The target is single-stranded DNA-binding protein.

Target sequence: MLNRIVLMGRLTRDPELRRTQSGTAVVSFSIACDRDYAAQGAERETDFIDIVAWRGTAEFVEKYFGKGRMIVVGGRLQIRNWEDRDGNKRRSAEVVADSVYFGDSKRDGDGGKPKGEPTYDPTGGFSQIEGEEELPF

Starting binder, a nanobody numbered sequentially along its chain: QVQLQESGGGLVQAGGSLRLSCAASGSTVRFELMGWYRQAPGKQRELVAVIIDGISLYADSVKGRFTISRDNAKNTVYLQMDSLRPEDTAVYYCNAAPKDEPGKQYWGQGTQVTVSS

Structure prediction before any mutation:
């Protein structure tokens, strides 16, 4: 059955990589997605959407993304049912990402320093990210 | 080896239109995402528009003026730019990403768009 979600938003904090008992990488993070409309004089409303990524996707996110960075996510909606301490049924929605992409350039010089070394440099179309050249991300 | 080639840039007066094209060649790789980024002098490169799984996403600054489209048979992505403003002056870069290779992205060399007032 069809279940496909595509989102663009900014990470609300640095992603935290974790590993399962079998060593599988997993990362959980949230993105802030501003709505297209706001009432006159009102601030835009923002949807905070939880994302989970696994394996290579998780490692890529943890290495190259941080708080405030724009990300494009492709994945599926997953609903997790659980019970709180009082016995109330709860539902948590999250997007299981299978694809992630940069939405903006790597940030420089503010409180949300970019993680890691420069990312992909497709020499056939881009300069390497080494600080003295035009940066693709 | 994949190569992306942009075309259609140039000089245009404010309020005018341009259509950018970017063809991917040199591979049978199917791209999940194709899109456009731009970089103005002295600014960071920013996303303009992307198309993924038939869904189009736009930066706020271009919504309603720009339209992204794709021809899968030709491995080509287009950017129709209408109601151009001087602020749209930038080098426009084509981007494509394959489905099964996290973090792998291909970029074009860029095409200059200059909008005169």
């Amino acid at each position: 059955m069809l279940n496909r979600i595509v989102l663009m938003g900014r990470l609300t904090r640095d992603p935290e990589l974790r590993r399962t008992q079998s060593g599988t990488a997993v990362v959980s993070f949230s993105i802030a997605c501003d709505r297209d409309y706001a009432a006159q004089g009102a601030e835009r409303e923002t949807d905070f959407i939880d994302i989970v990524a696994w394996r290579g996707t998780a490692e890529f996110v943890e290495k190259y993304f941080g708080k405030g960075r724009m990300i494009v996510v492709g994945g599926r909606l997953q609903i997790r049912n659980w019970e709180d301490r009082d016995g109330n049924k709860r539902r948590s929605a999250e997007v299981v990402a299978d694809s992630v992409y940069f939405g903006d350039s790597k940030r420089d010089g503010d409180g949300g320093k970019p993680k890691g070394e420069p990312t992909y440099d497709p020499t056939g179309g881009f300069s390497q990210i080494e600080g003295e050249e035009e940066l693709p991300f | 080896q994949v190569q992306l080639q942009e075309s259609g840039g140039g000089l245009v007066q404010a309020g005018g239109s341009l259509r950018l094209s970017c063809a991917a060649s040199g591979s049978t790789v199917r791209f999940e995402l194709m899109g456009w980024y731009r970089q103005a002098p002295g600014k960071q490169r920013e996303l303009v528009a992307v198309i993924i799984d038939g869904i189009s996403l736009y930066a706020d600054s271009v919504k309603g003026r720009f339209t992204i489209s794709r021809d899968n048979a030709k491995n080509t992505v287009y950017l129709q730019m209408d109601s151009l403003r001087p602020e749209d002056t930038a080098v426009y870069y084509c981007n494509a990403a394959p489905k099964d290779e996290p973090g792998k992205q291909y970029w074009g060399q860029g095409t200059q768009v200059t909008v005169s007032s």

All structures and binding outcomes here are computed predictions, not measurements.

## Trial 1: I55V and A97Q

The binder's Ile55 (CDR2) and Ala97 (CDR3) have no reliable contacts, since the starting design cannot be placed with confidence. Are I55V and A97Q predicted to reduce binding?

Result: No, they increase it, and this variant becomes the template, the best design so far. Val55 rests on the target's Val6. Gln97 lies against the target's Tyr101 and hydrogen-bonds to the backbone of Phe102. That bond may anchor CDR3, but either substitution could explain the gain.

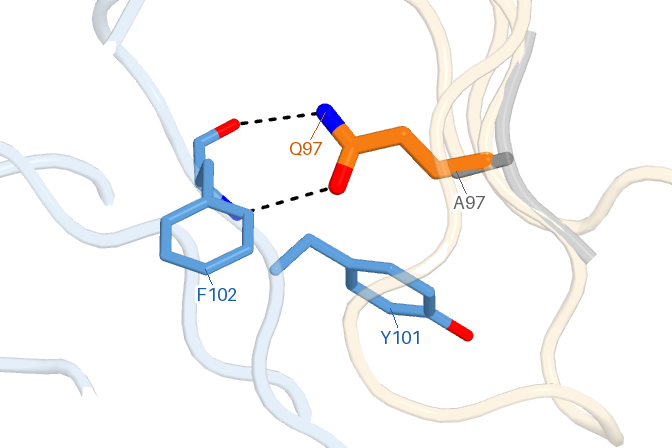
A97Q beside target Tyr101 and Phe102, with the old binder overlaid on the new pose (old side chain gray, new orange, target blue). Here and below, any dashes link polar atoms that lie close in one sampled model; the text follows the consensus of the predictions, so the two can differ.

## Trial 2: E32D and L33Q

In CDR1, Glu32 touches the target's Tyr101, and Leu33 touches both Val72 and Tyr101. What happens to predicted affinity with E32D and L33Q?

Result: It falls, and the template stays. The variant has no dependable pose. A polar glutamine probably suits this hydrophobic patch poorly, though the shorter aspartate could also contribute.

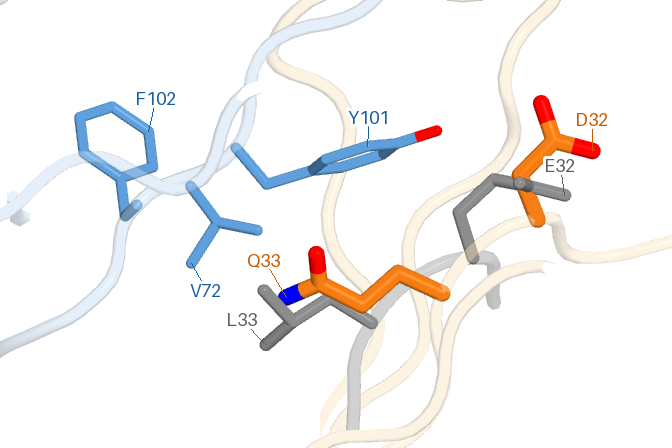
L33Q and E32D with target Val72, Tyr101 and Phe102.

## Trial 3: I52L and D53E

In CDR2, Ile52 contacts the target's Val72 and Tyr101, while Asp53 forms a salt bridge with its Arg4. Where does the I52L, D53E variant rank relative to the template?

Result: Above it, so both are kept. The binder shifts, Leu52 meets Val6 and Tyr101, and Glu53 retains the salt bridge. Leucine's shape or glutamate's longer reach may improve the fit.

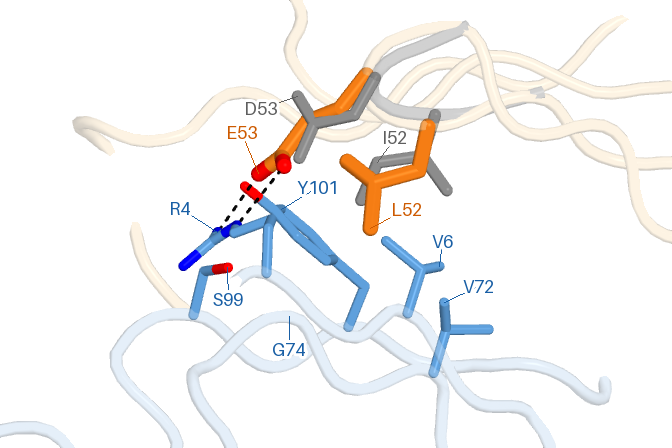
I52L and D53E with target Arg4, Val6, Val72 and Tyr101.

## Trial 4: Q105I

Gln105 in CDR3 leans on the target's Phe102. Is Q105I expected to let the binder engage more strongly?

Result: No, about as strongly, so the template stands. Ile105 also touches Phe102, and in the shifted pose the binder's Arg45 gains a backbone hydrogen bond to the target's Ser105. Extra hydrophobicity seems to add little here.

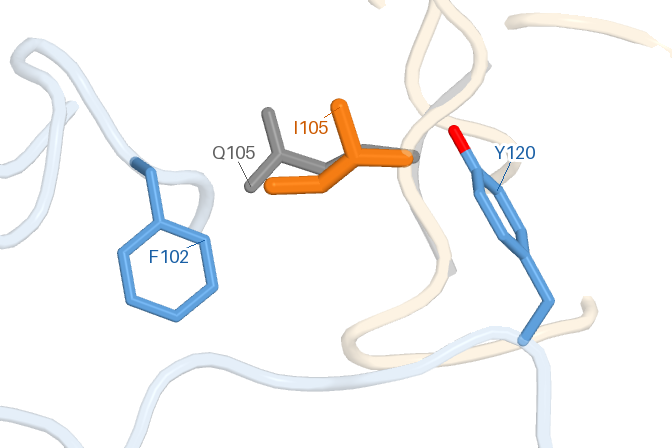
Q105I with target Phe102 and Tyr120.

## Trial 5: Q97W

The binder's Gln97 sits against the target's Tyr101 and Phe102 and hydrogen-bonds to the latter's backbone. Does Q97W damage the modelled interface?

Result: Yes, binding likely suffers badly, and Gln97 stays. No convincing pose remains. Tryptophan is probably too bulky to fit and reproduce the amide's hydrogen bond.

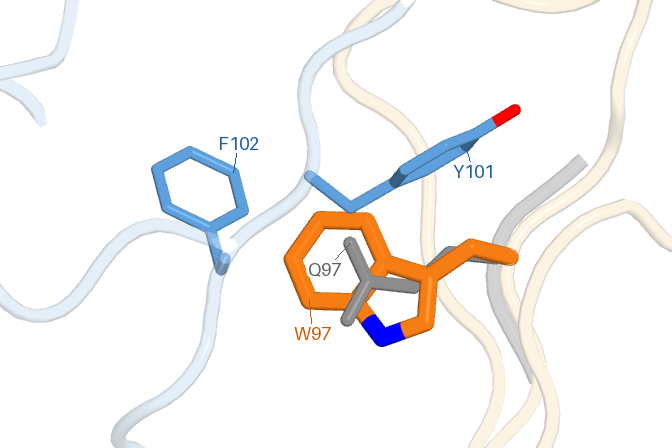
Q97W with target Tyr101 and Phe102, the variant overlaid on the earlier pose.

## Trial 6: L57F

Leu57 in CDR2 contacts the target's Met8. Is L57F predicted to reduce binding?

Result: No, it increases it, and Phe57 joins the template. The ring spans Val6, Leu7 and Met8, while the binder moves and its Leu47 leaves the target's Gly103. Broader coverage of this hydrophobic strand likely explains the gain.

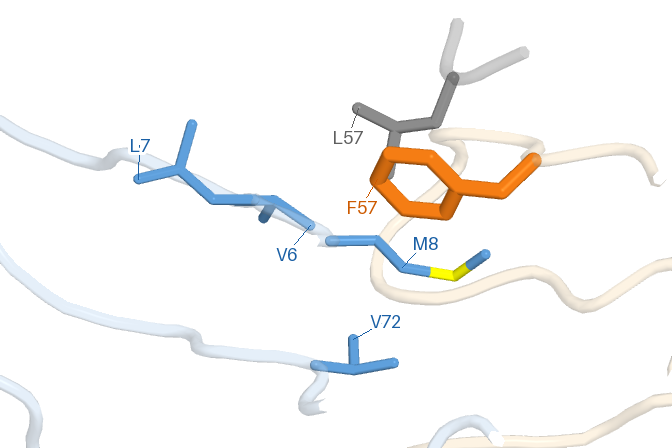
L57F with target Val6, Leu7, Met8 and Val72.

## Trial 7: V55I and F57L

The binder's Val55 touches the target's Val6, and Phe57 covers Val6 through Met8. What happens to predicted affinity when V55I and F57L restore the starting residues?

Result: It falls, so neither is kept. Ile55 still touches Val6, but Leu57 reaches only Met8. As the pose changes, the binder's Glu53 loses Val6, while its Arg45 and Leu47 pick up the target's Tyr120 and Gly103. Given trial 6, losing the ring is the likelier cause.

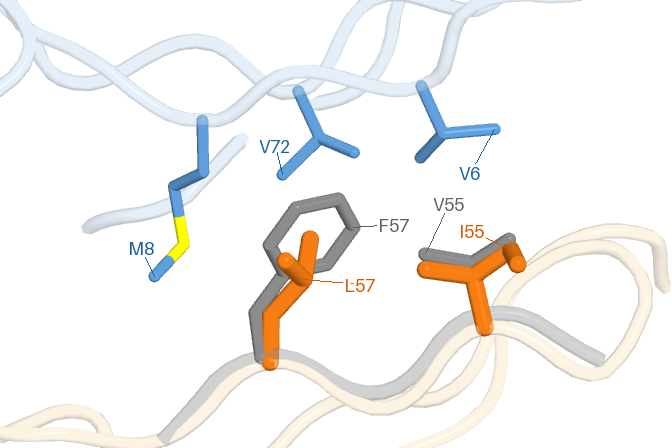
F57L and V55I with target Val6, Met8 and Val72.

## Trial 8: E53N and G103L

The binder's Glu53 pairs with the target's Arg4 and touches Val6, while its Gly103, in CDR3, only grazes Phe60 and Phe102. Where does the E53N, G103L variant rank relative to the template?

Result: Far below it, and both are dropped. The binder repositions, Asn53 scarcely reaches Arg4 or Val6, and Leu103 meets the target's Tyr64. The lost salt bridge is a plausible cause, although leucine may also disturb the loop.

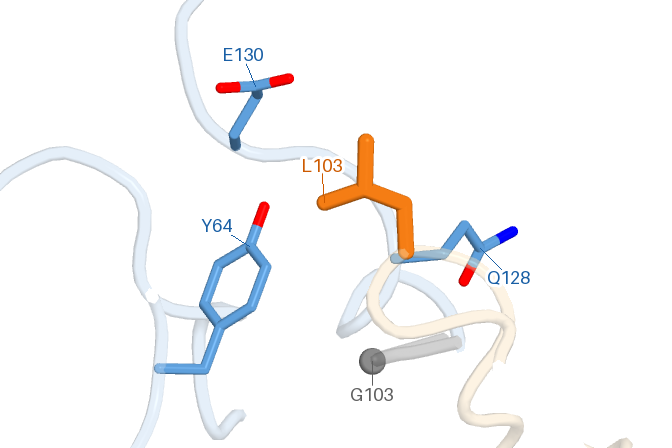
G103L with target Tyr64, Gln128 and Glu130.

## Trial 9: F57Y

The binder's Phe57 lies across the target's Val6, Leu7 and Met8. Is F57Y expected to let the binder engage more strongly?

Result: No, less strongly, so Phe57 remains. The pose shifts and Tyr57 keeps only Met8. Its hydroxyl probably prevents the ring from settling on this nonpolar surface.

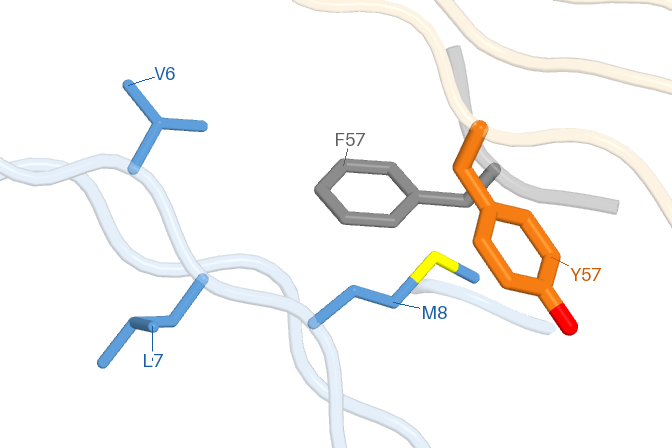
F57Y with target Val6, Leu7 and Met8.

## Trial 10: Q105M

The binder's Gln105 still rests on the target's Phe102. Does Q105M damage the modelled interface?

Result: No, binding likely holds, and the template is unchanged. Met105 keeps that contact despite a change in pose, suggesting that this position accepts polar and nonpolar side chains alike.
-*-
# PROBLEM TO SOLVE
Report the count of lines in the entries that contain "still". Nothing else should be given.

# RESPONSE AREA
2